Stored dataset items:
▽

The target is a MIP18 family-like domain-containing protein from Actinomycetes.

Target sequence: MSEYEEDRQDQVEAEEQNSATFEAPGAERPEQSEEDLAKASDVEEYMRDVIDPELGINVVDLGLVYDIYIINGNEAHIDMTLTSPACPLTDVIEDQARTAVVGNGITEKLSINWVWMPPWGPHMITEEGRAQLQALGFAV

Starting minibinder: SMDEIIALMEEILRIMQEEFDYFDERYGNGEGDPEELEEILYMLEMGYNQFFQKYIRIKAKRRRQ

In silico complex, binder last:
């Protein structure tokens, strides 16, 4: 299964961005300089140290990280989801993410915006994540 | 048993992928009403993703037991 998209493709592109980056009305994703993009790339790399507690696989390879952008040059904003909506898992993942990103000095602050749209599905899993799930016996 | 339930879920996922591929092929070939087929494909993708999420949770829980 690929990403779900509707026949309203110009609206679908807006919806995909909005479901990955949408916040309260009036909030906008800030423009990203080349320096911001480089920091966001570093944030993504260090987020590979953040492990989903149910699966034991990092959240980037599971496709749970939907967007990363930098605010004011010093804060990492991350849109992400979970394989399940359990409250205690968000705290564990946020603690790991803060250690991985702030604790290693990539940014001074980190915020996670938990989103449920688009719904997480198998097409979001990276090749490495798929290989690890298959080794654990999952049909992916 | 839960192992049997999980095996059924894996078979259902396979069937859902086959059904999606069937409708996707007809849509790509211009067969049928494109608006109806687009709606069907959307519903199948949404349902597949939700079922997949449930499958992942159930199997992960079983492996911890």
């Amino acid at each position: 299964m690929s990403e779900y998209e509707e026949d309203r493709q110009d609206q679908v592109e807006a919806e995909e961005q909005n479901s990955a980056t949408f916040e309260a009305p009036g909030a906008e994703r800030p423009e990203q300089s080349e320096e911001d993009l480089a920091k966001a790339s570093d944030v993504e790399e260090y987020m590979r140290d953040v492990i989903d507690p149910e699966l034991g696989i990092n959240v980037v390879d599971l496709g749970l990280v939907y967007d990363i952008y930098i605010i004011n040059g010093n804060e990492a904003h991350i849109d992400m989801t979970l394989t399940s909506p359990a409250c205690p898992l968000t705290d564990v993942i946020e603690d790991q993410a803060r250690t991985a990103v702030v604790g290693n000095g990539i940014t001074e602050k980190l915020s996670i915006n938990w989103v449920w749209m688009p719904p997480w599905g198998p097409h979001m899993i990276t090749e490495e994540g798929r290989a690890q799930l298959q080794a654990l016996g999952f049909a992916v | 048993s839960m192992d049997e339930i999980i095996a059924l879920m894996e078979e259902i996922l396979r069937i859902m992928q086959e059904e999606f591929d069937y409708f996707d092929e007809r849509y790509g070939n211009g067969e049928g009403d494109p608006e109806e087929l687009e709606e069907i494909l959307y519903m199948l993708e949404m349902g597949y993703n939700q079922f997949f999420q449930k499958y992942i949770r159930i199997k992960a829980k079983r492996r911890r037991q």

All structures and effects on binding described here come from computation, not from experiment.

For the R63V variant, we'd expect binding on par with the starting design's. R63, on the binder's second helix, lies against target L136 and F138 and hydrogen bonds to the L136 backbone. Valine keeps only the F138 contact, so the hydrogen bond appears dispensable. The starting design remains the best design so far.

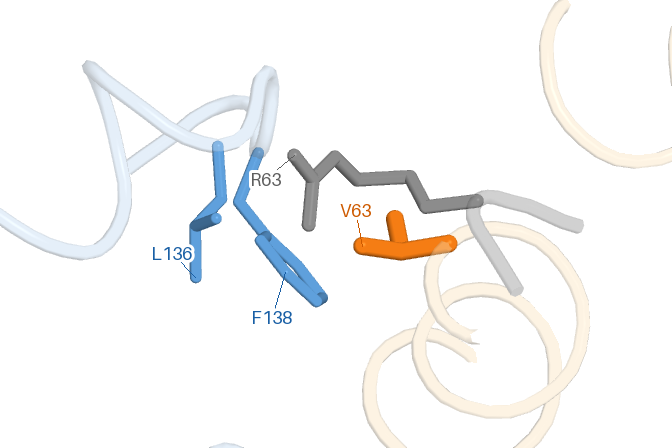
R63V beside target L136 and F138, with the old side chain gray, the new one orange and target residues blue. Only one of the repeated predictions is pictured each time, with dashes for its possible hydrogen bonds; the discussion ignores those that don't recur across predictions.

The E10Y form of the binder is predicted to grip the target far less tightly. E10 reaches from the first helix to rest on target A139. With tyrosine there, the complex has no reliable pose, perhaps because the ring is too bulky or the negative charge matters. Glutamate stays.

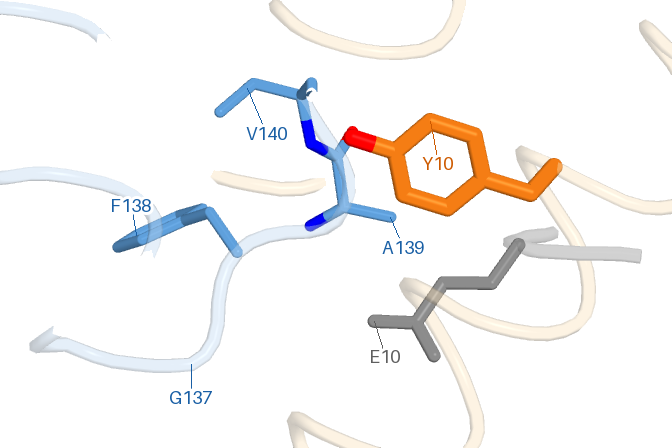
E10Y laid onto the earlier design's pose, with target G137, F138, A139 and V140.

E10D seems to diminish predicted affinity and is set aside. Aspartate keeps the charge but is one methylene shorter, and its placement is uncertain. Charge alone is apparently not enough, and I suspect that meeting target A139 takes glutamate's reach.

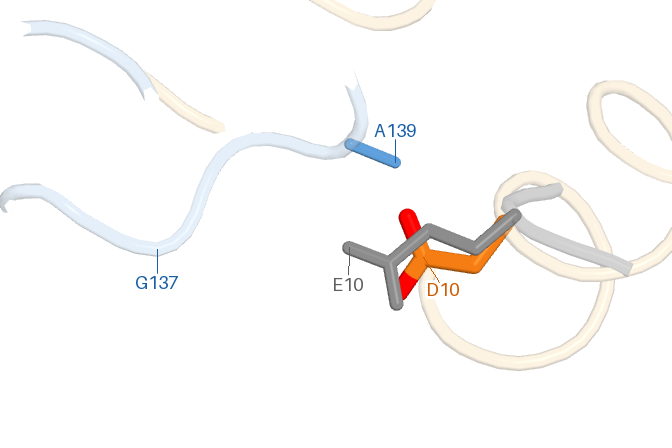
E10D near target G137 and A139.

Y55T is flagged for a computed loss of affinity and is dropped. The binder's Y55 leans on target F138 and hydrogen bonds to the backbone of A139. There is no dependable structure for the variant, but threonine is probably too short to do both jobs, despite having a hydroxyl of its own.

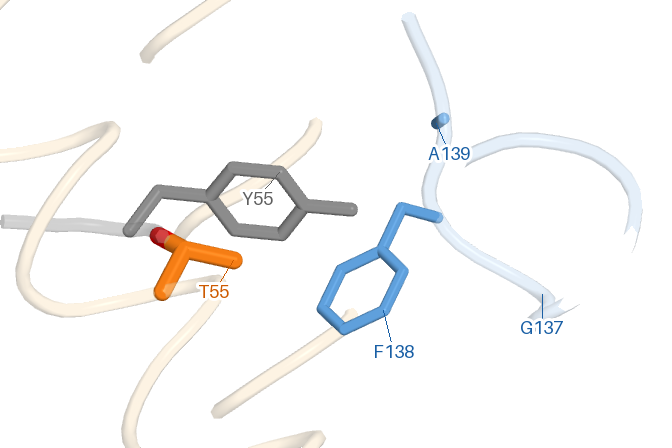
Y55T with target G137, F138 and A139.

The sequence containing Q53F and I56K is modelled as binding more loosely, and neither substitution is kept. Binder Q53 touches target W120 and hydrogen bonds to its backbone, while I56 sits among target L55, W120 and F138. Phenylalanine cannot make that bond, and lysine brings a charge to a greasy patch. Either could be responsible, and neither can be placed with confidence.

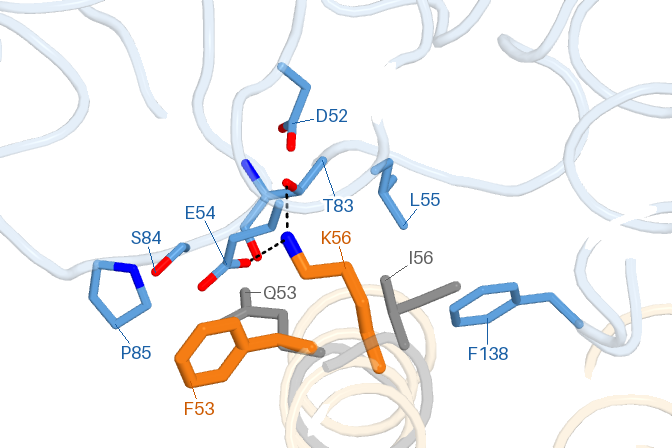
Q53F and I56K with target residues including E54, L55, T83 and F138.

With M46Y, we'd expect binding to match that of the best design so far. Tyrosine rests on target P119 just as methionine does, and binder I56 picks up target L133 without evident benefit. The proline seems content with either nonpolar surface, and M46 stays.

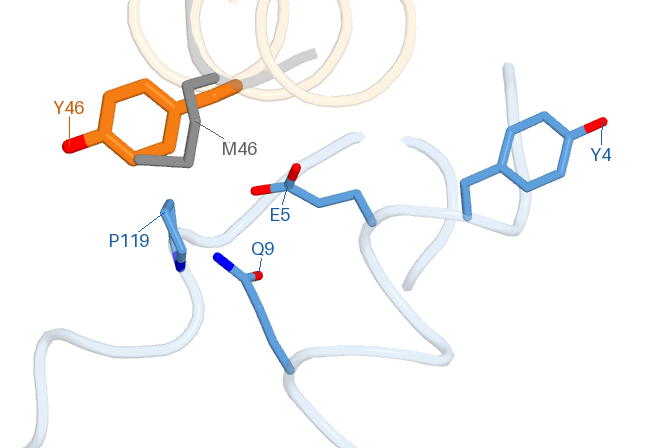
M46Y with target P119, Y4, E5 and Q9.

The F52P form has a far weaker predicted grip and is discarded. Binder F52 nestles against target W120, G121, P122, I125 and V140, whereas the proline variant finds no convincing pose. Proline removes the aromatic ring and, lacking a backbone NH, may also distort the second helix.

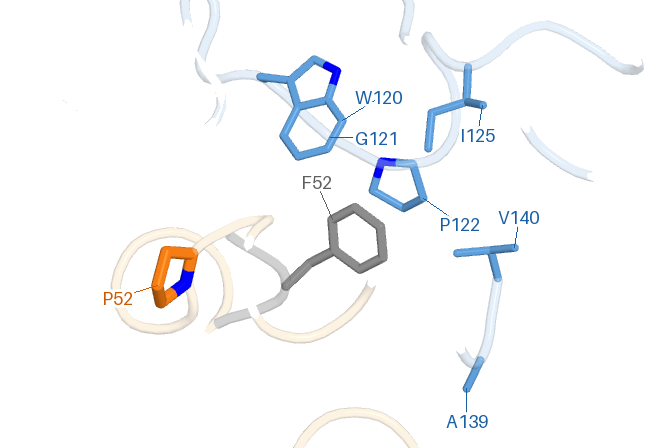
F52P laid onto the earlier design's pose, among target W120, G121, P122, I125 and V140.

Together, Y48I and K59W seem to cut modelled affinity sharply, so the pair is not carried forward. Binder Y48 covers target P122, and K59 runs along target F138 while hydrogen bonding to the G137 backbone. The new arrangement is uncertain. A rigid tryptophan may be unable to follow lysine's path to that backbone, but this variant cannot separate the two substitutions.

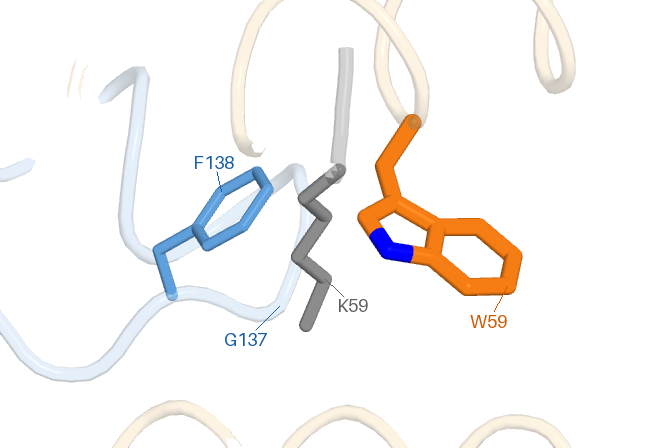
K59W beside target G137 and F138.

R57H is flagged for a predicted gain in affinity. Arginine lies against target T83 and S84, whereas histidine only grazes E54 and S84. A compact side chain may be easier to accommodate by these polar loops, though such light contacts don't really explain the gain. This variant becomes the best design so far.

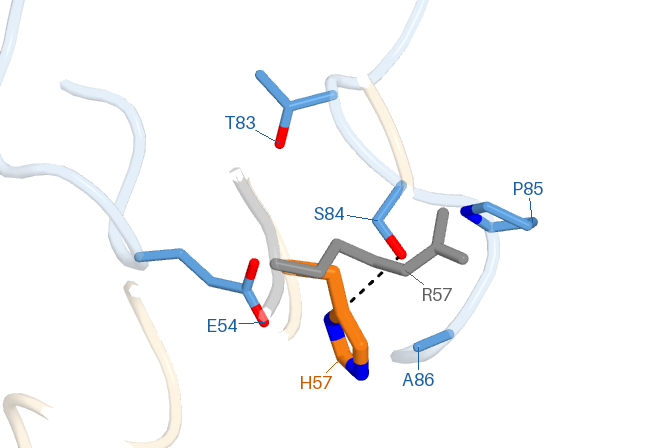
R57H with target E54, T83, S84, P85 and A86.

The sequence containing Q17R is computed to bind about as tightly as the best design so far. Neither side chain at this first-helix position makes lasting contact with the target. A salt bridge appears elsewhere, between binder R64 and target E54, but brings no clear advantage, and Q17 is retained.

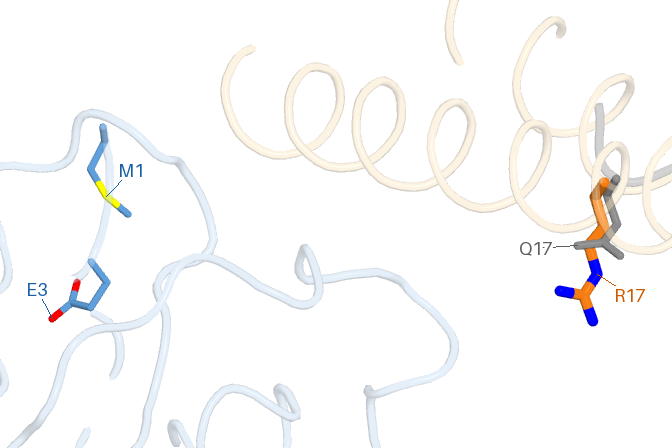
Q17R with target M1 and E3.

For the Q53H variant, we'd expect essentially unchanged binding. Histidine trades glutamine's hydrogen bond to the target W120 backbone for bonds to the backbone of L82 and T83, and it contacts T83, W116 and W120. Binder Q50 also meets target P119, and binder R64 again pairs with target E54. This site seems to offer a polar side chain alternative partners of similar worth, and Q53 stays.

△

**TASK REQUIREMENTS:**
An exact restatement is expected of the lines from the line containing "R57H is flagged" to the end of the data above, pictures excluded.

**RESPONSE FOR THIS EXERCISE:**
R57H is flagged for a predicted gain in affinity. Arginine lies against target T83 and S84, whereas histidine only grazes E54 and S84. A compact side chain may be easier to accommodate by these polar loops, though such light contacts don't really explain the gain. This variant becomes the best design so far.

R57H with target E54, T83, S84, P85 and A86.

The sequence containing Q17R is computed to bind about as tightly as the best design so far. Neither side chain at this first-helix position makes lasting contact with the target. A salt bridge appears elsewhere, between binder R64 and target E54, but brings no clear advantage, and Q17 is retained.

Q17R with target M1 and E3.

For the Q53H variant, we'd expect essentially unchanged binding. Histidine trades glutamine's hydrogen bond to the target W120 backbone for bonds to the backbone of L82 and T83, and it contacts T83, W116 and W120. Binder Q50 also meets target P119, and binder R64 again pairs with target E54. This site seems to offer a polar side chain alternative partners of similar worth, and Q53 stays.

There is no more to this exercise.